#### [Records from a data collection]
=-=-=-=-=
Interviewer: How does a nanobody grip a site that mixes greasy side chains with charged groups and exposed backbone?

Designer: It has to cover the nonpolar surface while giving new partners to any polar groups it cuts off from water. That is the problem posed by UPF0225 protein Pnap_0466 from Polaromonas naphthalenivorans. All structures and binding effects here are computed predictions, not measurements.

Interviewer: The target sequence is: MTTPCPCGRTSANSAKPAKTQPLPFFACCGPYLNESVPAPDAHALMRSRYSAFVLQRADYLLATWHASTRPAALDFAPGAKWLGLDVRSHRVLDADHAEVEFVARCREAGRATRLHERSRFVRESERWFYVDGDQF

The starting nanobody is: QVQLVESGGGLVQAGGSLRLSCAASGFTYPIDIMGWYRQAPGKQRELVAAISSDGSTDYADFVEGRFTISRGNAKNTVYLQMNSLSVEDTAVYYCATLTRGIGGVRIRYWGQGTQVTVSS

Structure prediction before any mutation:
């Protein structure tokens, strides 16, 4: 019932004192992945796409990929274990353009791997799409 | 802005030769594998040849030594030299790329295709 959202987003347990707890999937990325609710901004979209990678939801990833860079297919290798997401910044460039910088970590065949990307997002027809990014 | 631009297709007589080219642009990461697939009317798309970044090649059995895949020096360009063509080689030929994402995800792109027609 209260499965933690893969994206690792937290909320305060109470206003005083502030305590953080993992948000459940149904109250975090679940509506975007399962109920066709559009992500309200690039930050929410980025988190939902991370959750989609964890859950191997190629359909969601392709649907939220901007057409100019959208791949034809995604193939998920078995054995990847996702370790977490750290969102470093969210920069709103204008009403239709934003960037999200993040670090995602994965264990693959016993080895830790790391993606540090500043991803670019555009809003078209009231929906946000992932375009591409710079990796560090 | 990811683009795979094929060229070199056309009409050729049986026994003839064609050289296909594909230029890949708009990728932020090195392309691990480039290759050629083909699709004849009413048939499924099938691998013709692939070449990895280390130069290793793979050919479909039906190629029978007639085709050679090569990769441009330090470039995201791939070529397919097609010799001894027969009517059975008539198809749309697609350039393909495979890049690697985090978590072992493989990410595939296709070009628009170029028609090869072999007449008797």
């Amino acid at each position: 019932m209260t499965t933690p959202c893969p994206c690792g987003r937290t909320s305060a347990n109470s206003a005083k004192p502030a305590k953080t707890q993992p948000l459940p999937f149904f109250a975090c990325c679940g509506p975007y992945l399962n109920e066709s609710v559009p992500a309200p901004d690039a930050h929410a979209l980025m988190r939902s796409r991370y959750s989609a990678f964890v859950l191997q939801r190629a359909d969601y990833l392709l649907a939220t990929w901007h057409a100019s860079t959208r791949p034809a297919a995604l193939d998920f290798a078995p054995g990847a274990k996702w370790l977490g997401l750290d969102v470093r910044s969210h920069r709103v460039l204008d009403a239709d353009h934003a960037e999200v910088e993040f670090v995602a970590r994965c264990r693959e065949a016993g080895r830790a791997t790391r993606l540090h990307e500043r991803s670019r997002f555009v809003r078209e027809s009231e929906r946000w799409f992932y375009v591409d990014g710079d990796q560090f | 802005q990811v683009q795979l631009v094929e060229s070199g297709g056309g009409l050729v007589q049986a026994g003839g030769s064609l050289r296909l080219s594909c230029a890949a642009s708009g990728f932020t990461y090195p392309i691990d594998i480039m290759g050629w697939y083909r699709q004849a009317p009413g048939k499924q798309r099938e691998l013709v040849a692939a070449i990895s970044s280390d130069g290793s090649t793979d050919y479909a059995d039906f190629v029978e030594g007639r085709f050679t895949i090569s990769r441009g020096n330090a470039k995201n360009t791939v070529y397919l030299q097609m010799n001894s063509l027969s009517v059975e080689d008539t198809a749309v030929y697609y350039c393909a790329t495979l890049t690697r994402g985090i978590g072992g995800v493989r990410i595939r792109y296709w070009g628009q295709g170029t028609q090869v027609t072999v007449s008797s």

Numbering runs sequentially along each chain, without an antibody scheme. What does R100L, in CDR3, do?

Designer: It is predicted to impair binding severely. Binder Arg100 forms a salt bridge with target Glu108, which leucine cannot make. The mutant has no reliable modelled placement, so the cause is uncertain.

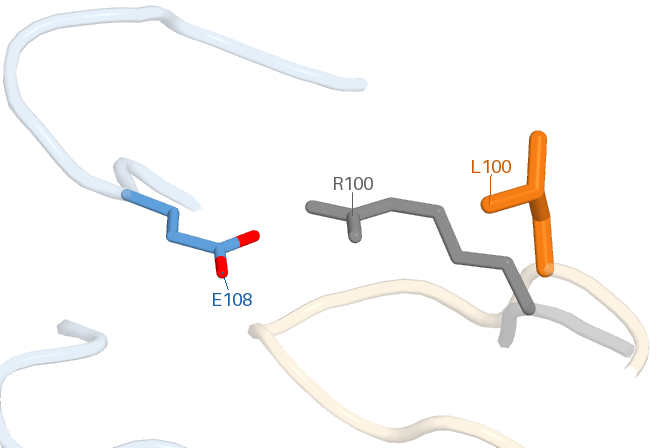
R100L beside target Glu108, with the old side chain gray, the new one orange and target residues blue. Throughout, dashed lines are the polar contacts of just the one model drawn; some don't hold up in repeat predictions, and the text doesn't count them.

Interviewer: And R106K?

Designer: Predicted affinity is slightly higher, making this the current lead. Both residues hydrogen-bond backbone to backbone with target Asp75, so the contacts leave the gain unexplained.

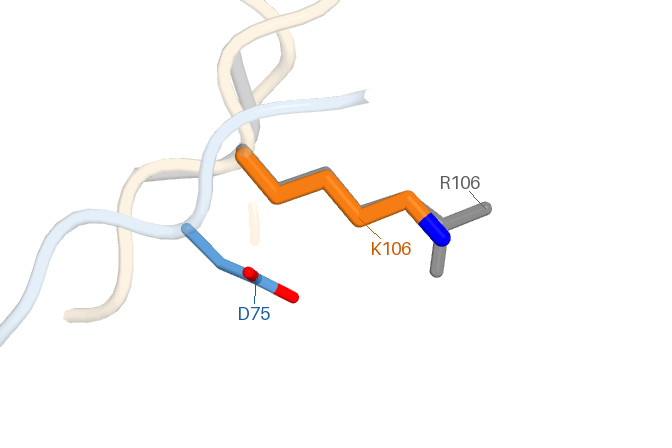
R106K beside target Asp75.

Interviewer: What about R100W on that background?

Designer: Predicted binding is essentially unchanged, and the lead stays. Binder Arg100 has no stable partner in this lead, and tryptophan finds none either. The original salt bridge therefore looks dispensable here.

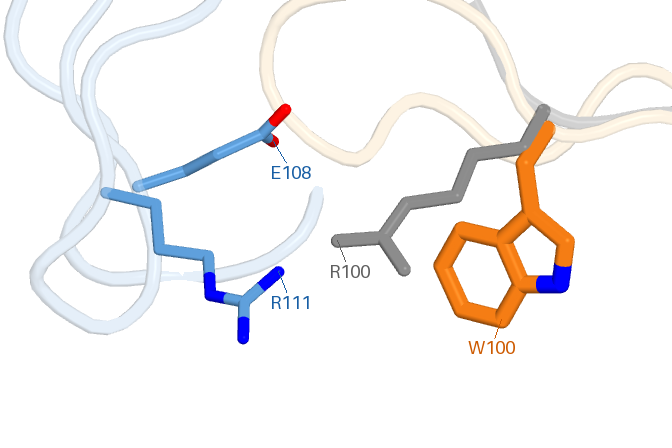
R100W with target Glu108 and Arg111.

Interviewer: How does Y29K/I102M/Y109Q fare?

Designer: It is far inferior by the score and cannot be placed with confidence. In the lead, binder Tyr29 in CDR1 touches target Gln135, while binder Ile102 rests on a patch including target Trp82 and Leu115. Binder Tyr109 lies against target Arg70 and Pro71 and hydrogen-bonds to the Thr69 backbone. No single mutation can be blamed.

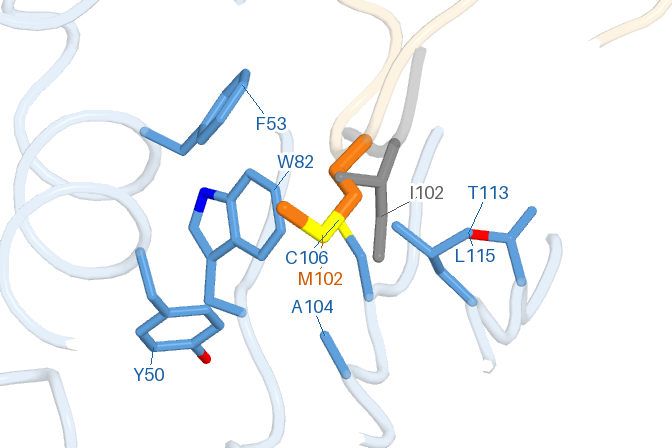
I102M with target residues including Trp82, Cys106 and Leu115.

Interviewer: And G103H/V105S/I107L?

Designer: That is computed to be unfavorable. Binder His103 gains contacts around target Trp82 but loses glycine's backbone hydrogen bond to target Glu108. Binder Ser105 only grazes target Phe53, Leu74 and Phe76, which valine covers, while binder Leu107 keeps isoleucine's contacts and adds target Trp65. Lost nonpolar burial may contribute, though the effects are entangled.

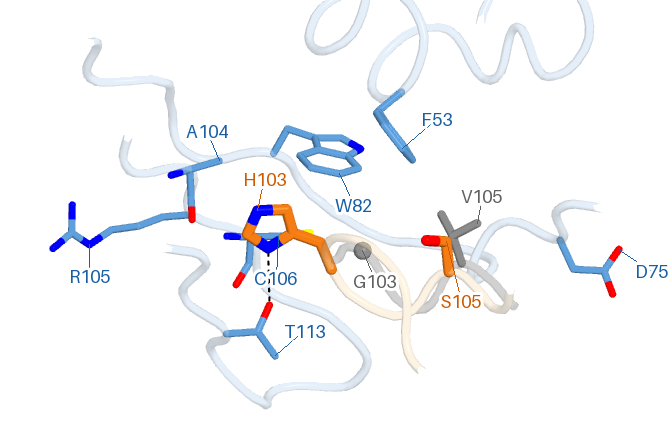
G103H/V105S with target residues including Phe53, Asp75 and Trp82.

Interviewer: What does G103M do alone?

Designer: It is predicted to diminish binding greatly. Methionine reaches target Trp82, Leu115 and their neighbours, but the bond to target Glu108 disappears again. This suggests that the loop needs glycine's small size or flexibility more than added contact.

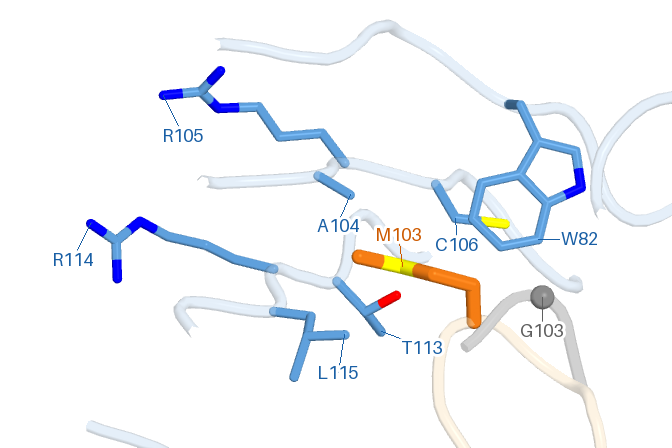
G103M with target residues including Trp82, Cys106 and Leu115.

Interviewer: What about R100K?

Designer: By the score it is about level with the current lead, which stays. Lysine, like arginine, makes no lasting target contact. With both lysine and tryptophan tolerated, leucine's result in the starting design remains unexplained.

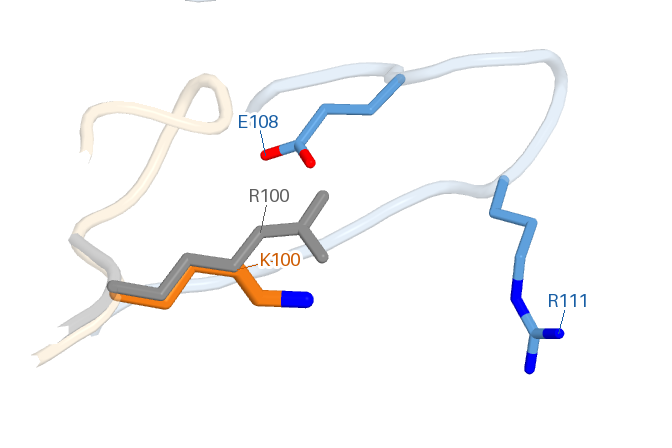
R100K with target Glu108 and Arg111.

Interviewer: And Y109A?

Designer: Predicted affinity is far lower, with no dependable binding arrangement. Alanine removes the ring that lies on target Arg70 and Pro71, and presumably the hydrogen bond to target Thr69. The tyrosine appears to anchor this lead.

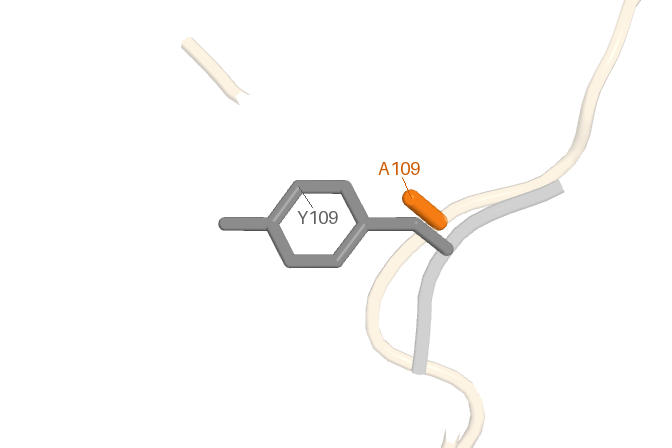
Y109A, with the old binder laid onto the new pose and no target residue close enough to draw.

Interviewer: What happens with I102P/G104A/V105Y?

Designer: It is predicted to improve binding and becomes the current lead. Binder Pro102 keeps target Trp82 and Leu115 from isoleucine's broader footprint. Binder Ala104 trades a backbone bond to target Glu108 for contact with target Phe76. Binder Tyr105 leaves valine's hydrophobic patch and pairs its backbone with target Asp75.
=-=-=-=-=
#### [Try it]
For the data above, set down exactly the lines from the line with "Interviewer: How does Y29K/I102M/Y109Q fare?" to the line with "Interviewer: And G103H/V105S/I107L?", both included, leaving pictures out.

#### [Expected answer]
Interviewer: How does Y29K/I102M/Y109Q fare?

Designer: It is far inferior by the score and cannot be placed with confidence. In the lead, binder Tyr29 in CDR1 touches target Gln135, while binder Ile102 rests on a patch including target Trp82 and Leu115. Binder Tyr109 lies against target Arg70 and Pro71 and hydrogen-bonds to the Thr69 backbone. No single mutation can be blamed.

I102M with target residues including Trp82, Cys106 and Leu115.

Interviewer: And G103H/V105S/I107L?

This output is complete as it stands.